After arriving in London en route to America, an acquaintance’s grandfather decided to kill time at Speakers’ Corner in Hyde Park. It was 1906, and he, similar to my own grandparents, had fled a pogrom in Russia. Despite having his heart set on New York, he changed his mind when he heard an itinerant speaker slagging off King Edward VII from his soap box. A country that tolerated open criticism of its monarch was a country in which to seek asylum.

Britain has a long and marvelous self-deprecatory tradition of not taking itself, or anyone else, too seriously. Ideologies were for other mad-cap countries to self-destruct with (even the post-war surge in socialism was quickly diluted to something more essentially British). So, when Charles de Gaulle said ‘Non!’ to Britain’s entry into the European Economic Community in 1967, despite Britain having been instrumental in saving his country from speaking German, he knew what he was doing. De Gaulle and his German allies were flying high, out to create something idyllic, and they didn’t need the English bringing them back to earth.

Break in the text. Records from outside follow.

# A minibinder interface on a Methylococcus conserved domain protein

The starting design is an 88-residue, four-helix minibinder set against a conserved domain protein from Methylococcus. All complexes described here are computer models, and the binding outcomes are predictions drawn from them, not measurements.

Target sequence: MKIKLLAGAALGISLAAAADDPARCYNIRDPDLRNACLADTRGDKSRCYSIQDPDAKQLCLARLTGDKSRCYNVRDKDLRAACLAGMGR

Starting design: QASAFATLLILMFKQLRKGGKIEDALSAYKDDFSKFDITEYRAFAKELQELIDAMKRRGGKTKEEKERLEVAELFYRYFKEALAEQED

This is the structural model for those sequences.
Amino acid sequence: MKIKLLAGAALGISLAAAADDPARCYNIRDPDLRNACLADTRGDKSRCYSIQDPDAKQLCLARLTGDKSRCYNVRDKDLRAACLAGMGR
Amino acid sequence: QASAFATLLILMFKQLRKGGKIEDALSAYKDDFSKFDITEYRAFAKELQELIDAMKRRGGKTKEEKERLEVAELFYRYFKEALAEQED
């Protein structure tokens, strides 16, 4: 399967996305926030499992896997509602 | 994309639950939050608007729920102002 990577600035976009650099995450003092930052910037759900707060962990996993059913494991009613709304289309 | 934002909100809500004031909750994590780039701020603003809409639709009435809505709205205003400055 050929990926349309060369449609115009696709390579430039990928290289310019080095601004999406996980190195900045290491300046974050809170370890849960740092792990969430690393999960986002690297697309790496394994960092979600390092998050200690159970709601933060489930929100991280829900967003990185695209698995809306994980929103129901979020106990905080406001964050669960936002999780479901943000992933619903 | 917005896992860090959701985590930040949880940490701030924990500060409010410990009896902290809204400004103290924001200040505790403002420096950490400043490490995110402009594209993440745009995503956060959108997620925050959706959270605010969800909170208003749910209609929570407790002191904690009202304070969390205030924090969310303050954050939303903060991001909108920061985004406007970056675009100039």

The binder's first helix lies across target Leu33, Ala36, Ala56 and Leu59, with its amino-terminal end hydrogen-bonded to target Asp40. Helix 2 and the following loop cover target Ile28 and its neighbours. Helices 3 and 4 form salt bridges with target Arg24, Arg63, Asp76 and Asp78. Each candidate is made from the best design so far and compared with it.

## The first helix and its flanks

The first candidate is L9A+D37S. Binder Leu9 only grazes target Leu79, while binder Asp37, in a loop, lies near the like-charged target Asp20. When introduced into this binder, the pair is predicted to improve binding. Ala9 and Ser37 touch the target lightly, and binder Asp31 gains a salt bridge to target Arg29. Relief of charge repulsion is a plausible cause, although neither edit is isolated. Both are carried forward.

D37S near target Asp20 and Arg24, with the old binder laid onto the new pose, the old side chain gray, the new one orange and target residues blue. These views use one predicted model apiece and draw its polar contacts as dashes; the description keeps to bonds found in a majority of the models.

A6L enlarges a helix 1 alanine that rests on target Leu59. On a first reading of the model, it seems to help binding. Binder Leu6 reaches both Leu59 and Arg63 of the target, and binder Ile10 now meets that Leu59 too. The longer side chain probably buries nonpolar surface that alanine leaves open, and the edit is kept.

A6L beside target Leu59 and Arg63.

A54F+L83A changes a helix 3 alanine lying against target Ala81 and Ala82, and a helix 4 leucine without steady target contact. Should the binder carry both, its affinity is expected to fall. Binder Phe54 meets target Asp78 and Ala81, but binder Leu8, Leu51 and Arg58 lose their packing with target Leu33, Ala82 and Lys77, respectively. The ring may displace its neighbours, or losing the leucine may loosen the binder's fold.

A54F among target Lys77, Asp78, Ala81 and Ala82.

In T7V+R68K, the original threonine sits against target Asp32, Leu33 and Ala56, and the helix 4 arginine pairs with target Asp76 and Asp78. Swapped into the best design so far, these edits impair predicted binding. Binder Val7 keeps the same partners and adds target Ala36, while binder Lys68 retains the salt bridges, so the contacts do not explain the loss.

Since finally joining Europe in 1973, the British have periodically forced an emergency landing (or, at least, lowered the altitude of such lunacies as the single-currency Euro project), but now that Brexit is in the air, they have also made the mistake of splitting into two ideological camps. Amidst all their own dogfighting, they are missing a lot of the nonsense of Europe.

A recent example should serve the point.

British tax law has an eminently sensible provision permitting the deferral of capital gains tax on the transfer of assets within a UK group. Nothing left the ‘business’ so why prevent the transfer or penalize it with a tax charge? Only when the asset is actually sold outside the group would the tax crystallize taking into account the amount deferred.

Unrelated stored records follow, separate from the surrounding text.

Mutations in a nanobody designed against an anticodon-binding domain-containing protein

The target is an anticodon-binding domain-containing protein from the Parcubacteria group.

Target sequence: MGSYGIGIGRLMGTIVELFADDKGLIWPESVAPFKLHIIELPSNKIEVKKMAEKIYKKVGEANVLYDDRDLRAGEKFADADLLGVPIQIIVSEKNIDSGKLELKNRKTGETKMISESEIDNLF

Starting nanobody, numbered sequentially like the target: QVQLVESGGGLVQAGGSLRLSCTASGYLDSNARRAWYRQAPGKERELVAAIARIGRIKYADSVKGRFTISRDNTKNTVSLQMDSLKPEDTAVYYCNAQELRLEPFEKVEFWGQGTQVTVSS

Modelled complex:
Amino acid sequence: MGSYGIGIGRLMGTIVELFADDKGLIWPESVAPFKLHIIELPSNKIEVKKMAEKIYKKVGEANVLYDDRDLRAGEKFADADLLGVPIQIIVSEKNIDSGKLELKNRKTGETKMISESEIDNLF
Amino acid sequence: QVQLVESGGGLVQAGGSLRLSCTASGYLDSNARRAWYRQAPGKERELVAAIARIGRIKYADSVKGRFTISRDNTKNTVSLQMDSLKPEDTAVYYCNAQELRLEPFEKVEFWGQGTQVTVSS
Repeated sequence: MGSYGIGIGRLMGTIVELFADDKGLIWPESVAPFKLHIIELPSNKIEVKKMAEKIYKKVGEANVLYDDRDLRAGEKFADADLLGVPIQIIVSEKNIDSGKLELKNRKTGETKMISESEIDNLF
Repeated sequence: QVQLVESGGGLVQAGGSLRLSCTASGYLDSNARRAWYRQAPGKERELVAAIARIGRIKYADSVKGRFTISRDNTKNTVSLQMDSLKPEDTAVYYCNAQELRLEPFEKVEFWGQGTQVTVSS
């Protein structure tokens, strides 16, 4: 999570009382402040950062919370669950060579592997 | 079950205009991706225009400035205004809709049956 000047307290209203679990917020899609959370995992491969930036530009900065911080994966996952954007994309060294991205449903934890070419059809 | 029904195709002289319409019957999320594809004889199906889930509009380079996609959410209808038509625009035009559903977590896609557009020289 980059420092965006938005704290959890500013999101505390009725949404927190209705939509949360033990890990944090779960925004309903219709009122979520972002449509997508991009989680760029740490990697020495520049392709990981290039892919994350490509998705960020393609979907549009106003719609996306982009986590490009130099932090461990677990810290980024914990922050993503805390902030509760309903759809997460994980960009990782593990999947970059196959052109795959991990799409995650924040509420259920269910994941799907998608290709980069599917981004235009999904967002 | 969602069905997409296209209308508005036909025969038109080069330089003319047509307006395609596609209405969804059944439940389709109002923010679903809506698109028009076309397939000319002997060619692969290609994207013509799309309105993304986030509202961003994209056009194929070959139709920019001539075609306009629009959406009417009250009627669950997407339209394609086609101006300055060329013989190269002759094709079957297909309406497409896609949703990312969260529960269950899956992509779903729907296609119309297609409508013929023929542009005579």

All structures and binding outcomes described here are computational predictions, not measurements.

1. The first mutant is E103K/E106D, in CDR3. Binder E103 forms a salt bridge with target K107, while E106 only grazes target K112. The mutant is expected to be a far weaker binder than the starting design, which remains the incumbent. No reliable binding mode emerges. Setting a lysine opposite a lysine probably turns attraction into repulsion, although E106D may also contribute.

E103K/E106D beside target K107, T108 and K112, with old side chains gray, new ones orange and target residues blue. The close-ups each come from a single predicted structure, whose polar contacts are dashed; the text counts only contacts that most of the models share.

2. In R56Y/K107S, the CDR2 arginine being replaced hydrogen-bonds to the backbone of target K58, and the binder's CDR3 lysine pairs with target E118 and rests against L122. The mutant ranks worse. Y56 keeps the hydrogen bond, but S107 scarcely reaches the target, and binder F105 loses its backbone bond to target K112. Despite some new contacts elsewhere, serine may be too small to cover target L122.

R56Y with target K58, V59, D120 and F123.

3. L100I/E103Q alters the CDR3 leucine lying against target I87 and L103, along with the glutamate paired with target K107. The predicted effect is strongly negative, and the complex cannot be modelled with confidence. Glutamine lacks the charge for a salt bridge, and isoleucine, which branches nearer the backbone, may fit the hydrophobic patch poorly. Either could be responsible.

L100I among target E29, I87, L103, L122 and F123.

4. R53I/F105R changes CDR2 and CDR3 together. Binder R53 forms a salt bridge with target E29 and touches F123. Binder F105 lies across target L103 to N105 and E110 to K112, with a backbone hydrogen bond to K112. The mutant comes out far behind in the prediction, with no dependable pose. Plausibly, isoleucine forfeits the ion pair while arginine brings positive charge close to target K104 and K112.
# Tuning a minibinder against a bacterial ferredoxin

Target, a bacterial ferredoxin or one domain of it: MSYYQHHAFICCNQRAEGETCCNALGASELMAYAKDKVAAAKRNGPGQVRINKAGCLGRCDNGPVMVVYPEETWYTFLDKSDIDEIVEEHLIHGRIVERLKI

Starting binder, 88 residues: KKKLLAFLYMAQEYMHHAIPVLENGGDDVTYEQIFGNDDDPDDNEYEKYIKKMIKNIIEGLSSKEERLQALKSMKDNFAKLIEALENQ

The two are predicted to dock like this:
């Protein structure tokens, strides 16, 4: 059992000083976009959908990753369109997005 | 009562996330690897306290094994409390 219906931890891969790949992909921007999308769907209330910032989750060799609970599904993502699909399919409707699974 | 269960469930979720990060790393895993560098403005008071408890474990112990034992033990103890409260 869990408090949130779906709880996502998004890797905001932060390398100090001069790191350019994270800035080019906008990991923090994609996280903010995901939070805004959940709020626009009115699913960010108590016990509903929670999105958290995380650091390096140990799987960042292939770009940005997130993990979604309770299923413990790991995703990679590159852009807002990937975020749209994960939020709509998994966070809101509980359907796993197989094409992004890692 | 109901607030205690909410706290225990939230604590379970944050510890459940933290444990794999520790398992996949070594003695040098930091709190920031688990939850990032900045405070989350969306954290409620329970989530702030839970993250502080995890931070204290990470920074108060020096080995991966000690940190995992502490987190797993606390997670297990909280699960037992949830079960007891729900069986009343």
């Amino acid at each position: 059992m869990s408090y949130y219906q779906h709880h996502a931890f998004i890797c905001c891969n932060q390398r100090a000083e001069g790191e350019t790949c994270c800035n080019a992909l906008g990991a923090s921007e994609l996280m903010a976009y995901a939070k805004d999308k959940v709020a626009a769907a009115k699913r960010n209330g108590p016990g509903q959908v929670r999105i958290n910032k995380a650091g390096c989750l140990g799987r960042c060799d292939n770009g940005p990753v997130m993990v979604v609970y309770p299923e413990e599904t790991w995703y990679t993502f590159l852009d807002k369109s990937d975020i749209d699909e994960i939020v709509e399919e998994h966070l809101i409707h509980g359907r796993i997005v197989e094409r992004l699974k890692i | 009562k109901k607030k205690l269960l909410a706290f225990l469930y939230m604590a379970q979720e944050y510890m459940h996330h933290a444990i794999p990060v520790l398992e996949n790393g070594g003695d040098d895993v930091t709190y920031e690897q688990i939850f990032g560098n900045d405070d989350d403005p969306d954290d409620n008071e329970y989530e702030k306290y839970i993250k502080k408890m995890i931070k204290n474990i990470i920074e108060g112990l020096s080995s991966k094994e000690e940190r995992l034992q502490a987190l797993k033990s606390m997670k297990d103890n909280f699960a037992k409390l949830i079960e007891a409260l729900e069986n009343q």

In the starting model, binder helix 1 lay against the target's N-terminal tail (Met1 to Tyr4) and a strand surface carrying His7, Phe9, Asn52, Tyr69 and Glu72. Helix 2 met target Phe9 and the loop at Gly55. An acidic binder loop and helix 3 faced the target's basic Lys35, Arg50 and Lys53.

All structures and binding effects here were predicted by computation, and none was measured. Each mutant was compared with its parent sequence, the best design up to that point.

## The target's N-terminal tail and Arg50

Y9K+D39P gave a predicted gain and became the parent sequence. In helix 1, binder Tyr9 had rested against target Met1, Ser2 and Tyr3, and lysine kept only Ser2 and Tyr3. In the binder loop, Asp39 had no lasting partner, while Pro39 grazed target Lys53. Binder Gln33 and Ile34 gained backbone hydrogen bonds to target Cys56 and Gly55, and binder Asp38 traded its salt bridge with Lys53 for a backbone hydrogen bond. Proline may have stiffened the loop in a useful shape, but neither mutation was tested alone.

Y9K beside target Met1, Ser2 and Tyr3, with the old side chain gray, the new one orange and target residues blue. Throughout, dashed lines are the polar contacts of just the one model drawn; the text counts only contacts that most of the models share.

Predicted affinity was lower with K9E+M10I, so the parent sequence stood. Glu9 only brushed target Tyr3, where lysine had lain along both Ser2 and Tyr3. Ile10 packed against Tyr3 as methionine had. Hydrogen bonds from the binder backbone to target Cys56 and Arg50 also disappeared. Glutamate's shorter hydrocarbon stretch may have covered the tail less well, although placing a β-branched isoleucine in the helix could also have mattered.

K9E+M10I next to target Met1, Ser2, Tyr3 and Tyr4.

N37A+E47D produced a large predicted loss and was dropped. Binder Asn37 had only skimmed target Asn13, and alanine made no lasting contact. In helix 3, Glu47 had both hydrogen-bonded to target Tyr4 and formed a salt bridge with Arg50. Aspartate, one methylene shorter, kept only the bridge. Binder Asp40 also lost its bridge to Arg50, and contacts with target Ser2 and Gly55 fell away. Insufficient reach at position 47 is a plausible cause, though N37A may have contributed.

Her Majesty’s Revenue and Customs (for, despite General de Gaulle, members of the Union are still responsible for their own fiscal management) held that an asset transfer by a UK company to its Dutch parent company triggered tax, since it was outside a UK group. The assessee said ‘Non!’ and the matter was taken to a First Tier Tribunal (Britain’s lowest tax court). Despite its own evident embarrassment, the court was hit by turbulence, and sided with the assessee.

Why?

One of the fundamentals of the European project is ‘freedom of establishment’. Article 49 of the Consolidated version of the treaty on the functioning of the European Union (yawn!) states:

Freedom of establishment shall include the right to take up and pursue activities as self-employed persons and to set up and manage undertakings, in particular companies or firms within the meaning of the second paragraph of Article 54, under the conditions laid down for its own nationals by the law of the country where such establishment is effected, subject to the provisions of the Chapter relating to capital.

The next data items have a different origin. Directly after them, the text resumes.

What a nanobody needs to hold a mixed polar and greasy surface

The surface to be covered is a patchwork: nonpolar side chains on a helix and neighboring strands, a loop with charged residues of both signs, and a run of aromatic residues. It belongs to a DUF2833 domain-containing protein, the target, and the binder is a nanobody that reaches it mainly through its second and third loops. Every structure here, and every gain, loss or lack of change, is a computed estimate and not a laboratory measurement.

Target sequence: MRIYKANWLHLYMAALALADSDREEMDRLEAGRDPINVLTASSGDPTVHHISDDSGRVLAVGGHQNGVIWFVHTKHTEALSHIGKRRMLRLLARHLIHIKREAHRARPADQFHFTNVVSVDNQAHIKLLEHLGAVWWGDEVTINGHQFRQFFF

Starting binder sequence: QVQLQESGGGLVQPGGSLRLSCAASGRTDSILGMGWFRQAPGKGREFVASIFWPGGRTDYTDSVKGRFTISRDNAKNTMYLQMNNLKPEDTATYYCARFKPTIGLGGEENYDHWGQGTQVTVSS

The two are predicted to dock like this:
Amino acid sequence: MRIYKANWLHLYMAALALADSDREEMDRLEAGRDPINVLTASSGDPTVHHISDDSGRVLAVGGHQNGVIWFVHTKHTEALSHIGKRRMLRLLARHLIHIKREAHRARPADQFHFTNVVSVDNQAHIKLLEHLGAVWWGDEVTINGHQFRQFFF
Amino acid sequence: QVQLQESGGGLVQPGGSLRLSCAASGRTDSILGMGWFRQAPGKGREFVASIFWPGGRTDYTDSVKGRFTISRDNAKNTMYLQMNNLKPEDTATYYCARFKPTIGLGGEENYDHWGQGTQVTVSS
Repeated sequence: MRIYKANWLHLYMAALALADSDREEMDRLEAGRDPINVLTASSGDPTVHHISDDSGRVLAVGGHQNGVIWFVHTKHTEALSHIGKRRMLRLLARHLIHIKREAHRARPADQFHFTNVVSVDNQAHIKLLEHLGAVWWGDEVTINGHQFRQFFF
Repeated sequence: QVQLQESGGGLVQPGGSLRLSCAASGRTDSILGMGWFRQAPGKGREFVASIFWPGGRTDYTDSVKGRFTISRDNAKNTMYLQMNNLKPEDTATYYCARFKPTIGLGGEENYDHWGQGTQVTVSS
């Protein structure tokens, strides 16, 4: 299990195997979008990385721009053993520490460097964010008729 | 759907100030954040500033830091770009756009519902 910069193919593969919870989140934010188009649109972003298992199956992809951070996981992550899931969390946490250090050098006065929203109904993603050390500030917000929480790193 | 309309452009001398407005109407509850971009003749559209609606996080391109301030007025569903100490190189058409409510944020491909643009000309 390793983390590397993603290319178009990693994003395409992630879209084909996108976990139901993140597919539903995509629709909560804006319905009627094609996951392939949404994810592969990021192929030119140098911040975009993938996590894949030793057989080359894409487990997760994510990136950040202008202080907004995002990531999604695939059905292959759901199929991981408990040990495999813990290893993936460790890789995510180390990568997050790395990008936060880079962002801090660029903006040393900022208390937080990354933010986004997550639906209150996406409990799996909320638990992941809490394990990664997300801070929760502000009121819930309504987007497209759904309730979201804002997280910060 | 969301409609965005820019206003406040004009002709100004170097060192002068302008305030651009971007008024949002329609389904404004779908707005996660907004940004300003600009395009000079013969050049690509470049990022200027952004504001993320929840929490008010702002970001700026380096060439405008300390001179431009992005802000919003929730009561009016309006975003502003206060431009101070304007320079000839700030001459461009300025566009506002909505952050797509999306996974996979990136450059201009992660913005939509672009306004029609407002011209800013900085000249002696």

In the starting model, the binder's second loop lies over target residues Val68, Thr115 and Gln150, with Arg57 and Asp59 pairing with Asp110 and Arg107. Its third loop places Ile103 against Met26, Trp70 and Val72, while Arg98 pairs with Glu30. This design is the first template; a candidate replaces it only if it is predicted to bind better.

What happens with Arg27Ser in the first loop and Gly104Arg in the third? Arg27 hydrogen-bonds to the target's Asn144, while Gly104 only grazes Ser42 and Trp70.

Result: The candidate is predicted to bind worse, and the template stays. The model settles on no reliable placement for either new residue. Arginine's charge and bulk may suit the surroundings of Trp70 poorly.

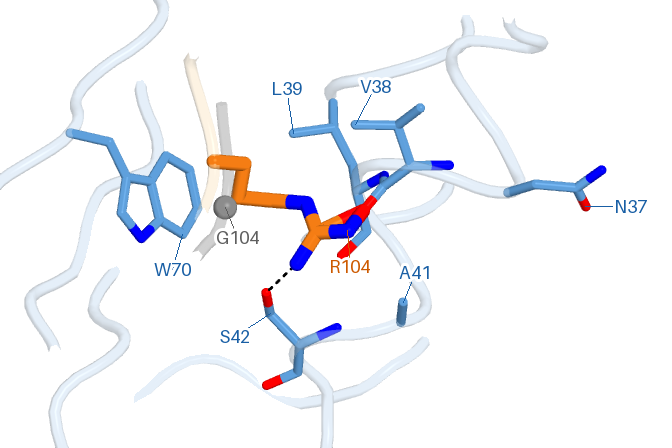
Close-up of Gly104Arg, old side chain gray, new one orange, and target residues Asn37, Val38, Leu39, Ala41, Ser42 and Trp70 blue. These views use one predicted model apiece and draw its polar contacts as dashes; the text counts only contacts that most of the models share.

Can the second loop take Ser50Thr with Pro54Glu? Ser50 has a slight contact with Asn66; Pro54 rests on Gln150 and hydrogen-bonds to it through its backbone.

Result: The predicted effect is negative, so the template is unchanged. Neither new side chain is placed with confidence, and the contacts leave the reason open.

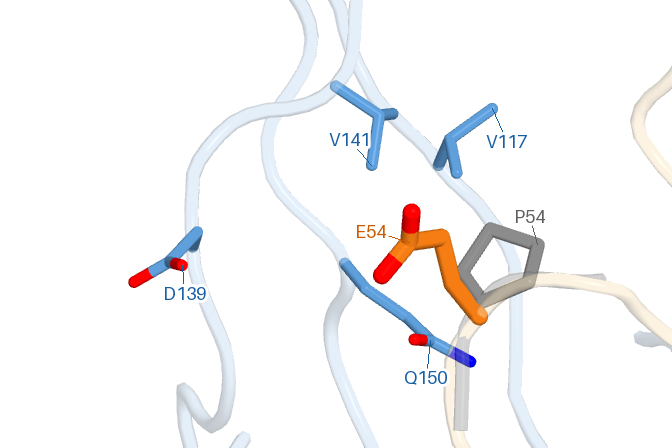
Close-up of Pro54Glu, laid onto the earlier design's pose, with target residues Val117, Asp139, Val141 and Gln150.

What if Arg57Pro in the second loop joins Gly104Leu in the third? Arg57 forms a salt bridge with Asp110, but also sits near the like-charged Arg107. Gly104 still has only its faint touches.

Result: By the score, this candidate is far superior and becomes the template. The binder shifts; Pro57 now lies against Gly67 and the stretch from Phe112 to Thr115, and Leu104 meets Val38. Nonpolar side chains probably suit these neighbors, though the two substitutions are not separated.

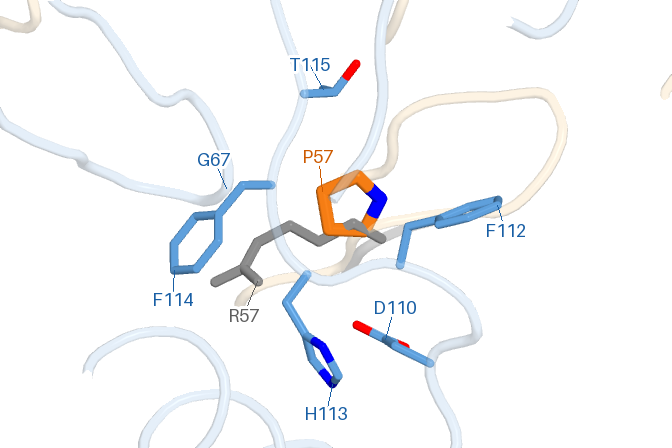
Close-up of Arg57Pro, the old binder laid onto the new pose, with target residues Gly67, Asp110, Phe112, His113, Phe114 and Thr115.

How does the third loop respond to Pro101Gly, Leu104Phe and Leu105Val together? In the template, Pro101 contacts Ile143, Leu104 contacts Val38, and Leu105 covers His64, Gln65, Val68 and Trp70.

Bottom line – the court felt it had to permit the transfer of the asset to the Dutch parent free of tax, knowing full well that there was no system in place to ensure that, when the Dutch company sold the asset outside the group, Britain would receive its share of the booty. While a form of installment payment was considered appropriate – it didn’t seem to meet European legal requirements,  and was ignored.

There is no logic in any of this. With pragmatic Britain’s exit from the EU, de Gaulle’s legacy may finally reach its logical conclusion. Sacre bleu!